* [Aim of the task] The following data has a line with "HC S53I overlaid" and a line with "HC Y101, in". Write out exactly those lines and all the lines between them.

* [Dataset entries]
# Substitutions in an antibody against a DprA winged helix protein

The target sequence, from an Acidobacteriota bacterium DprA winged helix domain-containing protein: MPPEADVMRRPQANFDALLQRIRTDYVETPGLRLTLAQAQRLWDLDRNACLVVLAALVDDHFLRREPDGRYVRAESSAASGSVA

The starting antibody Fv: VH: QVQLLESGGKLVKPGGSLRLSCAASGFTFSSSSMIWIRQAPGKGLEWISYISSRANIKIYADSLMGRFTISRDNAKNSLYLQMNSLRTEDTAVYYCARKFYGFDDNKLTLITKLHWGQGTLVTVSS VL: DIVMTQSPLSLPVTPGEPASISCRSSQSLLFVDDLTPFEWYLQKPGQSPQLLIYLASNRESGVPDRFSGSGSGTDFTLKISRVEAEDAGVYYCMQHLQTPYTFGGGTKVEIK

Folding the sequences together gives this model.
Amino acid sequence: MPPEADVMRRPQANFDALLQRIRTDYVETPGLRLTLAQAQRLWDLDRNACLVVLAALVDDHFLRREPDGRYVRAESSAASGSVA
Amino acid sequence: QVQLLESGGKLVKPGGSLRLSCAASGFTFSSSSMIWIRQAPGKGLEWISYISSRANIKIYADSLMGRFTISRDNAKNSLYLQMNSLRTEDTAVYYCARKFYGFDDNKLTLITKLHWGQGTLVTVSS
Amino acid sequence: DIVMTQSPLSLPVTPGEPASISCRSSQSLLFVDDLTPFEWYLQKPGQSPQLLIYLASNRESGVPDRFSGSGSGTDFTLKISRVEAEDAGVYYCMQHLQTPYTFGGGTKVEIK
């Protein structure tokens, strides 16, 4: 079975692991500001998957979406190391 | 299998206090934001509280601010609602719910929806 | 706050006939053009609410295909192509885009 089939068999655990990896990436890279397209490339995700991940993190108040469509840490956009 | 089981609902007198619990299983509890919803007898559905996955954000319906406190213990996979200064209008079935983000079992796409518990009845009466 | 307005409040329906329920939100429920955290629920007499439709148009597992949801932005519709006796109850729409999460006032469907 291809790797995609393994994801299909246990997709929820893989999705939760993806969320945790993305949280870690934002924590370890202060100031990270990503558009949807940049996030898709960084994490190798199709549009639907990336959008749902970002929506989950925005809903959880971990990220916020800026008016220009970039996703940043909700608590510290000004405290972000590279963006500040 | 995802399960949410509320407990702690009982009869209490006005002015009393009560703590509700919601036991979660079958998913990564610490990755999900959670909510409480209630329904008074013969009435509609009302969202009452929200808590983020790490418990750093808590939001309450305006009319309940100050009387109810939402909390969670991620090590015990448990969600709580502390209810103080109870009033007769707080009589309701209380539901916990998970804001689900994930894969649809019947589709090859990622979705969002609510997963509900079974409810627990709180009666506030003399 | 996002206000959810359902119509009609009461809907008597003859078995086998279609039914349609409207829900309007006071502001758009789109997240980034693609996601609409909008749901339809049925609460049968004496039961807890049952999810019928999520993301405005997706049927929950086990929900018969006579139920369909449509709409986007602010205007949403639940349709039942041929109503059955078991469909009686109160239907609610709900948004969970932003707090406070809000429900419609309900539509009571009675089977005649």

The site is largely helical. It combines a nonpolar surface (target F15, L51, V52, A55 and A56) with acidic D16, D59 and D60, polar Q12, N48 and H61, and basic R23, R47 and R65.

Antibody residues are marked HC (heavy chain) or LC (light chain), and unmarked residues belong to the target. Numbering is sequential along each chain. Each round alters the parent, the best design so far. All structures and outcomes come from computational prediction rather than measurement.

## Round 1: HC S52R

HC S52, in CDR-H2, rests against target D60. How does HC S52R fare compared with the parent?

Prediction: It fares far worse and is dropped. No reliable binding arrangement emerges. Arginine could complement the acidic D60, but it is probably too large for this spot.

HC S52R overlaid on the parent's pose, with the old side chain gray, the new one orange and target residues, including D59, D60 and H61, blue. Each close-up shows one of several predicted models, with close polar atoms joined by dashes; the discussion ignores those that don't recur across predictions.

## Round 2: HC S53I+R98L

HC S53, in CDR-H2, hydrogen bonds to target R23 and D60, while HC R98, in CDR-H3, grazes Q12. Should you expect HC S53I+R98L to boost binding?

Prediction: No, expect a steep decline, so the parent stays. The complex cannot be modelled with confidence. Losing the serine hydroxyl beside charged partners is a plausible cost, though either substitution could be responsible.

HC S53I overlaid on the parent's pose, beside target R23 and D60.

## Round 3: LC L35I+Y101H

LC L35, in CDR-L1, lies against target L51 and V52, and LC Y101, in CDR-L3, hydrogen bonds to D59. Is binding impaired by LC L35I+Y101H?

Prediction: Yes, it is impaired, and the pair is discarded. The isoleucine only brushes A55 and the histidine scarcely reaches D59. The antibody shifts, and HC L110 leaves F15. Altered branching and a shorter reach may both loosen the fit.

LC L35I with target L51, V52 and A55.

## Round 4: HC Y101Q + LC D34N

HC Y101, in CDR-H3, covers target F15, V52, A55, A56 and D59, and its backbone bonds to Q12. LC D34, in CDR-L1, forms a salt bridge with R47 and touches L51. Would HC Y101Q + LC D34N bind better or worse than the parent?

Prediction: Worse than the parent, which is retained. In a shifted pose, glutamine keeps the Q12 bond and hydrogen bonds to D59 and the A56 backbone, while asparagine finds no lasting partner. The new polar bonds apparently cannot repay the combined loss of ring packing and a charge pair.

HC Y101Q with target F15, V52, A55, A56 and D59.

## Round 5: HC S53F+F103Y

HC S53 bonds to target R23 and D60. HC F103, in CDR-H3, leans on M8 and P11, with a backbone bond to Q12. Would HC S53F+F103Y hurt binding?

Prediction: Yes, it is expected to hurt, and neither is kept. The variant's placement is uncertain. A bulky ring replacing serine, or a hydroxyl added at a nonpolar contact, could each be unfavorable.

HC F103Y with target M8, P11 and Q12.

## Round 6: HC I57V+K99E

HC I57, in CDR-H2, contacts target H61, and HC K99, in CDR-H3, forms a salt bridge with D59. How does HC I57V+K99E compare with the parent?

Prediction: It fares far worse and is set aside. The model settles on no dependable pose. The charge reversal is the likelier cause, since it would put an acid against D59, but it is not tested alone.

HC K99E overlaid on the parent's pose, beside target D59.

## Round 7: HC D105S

* [Solution for this problem]
HC S53I overlaid on the parent's pose, beside target R23 and D60.

## Round 3: LC L35I+Y101H

LC L35, in CDR-L1, lies against target L51 and V52, and LC Y101, in CDR-L3, hydrogen bonds to D59. Is binding impaired by LC L35I+Y101H?

Prediction: Yes, it is impaired, and the pair is discarded. The isoleucine only brushes A55 and the histidine scarcely reaches D59. The antibody shifts, and HC L110 leaves F15. Altered branching and a shorter reach may both loosen the fit.

LC L35I with target L51, V52 and A55.

## Round 4: HC Y101Q + LC D34N

HC Y101, in CDR-H3, covers target F15, V52, A55, A56 and D59, and its backbone bonds to Q12. LC D34, in CDR-L1, forms a salt bridge with R47 and touches L51. Would HC Y101Q + LC D34N bind better or worse than the parent?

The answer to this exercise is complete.